I am guessing (actually knowing would require me to put on real pants and get up out of my chair, so that’s not going to happen for a while. Shut up! It’s my birthday) that the house on the corner sold. You know, the one FACING Fairmount. It has had bright pink surveyor flags staked out for more than a week, and now the For Sale sign is gone. My Sherlock-like brain has brilliantly deduced that this means the house sold.
I should go over there to make sure they are block party friendly. They are replacing a key block party family. The man who used to live there designed Happy Meal toys for a living and always contributed a sackful of toys for prizes, plus they had an adorable little boy (aged 3 now) who was an enthusiastic fan of even my dopiest attempts at frivolity, and they just had a second baby who I’m sure would have been just a big a fan.

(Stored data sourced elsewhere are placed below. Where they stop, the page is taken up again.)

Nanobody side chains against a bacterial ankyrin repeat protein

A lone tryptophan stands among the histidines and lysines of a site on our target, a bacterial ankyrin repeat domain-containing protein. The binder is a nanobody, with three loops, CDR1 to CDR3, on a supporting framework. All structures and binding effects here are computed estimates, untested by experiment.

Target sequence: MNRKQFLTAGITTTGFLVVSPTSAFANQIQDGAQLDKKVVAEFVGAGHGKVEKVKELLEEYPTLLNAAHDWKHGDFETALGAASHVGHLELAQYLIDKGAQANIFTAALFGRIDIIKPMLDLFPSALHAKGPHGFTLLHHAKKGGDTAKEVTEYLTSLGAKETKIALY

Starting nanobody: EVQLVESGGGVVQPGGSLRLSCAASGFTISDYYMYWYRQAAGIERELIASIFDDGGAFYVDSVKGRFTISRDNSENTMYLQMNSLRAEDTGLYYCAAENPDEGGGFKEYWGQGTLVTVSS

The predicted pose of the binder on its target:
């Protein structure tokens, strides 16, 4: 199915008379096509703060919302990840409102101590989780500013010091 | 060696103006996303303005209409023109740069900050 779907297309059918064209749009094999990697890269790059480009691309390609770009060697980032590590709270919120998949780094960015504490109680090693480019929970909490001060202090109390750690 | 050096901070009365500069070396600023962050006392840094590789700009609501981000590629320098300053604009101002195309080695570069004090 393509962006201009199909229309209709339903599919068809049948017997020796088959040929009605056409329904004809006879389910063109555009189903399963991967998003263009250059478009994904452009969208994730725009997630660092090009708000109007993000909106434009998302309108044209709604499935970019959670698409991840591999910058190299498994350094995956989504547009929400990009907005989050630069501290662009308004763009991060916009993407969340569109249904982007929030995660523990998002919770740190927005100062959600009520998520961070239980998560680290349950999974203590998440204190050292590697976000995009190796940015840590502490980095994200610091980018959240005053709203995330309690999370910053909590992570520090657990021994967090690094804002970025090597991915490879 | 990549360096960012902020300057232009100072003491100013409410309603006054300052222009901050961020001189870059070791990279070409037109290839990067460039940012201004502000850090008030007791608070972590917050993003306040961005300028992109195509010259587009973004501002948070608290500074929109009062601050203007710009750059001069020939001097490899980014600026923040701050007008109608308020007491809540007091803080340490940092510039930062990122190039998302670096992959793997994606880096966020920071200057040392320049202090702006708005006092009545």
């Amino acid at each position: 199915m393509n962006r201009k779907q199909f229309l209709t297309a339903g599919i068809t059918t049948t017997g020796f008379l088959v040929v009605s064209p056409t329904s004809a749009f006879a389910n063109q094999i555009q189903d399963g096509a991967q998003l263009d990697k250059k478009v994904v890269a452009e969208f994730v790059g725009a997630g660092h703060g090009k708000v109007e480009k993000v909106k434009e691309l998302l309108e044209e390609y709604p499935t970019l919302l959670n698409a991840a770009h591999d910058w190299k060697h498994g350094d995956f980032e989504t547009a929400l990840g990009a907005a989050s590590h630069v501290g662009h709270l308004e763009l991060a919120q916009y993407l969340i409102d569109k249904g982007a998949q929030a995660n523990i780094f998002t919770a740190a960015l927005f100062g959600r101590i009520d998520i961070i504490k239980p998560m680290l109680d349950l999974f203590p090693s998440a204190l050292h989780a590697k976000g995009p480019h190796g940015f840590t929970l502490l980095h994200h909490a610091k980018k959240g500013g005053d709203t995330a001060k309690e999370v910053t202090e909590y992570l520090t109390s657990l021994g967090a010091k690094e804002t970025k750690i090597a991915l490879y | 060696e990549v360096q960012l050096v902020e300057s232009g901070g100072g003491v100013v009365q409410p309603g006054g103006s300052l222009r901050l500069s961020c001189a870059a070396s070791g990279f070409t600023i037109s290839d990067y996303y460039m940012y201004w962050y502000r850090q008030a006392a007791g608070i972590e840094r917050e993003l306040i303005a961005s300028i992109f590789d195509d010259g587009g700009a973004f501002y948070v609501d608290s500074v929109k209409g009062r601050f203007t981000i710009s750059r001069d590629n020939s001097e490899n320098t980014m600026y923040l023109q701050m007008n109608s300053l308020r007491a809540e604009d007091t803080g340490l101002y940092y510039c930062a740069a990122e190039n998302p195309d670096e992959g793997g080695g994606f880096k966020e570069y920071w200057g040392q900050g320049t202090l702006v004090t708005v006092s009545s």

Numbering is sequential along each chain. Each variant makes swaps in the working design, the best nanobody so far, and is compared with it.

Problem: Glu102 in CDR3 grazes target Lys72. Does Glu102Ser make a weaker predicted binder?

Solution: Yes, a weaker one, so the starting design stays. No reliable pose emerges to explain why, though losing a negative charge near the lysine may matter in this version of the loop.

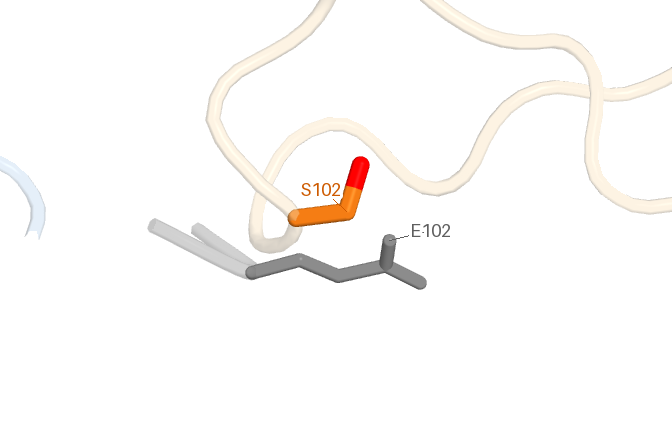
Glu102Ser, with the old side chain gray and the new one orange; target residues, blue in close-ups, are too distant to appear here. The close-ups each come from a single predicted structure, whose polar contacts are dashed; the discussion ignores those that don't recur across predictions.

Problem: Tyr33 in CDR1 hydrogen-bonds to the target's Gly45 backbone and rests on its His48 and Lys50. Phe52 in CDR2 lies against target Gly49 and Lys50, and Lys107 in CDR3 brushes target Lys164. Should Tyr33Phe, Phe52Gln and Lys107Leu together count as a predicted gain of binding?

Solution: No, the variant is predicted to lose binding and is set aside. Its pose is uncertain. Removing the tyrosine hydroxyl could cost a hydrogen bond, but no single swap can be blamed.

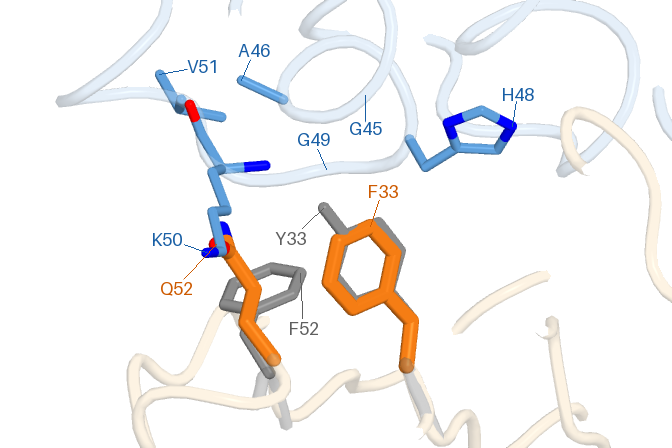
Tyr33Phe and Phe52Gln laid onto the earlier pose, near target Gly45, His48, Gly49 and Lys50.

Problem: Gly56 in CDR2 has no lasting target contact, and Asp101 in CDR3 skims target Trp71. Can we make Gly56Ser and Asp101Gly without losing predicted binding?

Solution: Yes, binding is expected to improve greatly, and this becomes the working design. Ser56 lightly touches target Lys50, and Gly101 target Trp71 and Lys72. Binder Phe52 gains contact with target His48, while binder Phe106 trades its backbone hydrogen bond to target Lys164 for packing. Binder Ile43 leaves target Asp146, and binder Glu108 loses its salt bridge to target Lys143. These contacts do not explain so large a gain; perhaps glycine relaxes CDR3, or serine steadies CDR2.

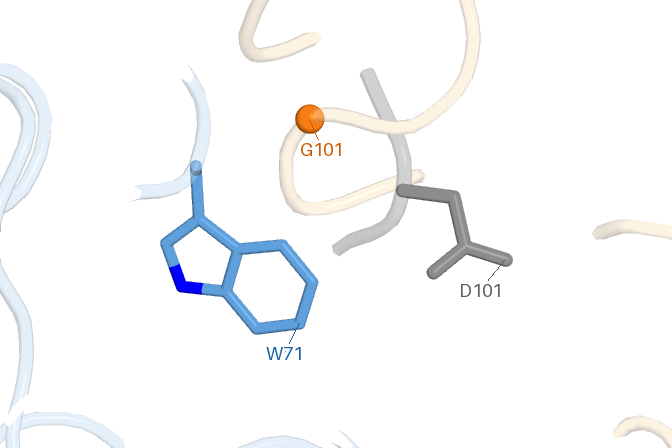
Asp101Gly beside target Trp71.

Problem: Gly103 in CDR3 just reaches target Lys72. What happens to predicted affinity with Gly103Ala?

Who knows what these new people are like. It could be Grumpy Gramps McGrumperson, the meanest man ever to escape Dr. Glum’s Retirement Home for Miserly Misanthropes. It could be the Snooterson family from Snobbington, Delaware who’s idea of fun is folding napkins and setting a proper table to enjoy a repast of tepid tap water and lima beans. This could be a disaster of epic proportions!
On the other hand, it could be a family who owns a bounce house and carnival concession rental company, who have a karaoke machine and portable tiki bar they bring outside for parties. The possibilities are endless!
But since we are on the topic of block parties (as loathe as I am to talk about them), I want to gauge interest in a neighborhood Halloween party the weekend immediately prior. Because if you all want one, I’m going to have to clean out my garage.
Because I know how to party, I will be helping out at Market Day later in the school gym. I hope to see you soon.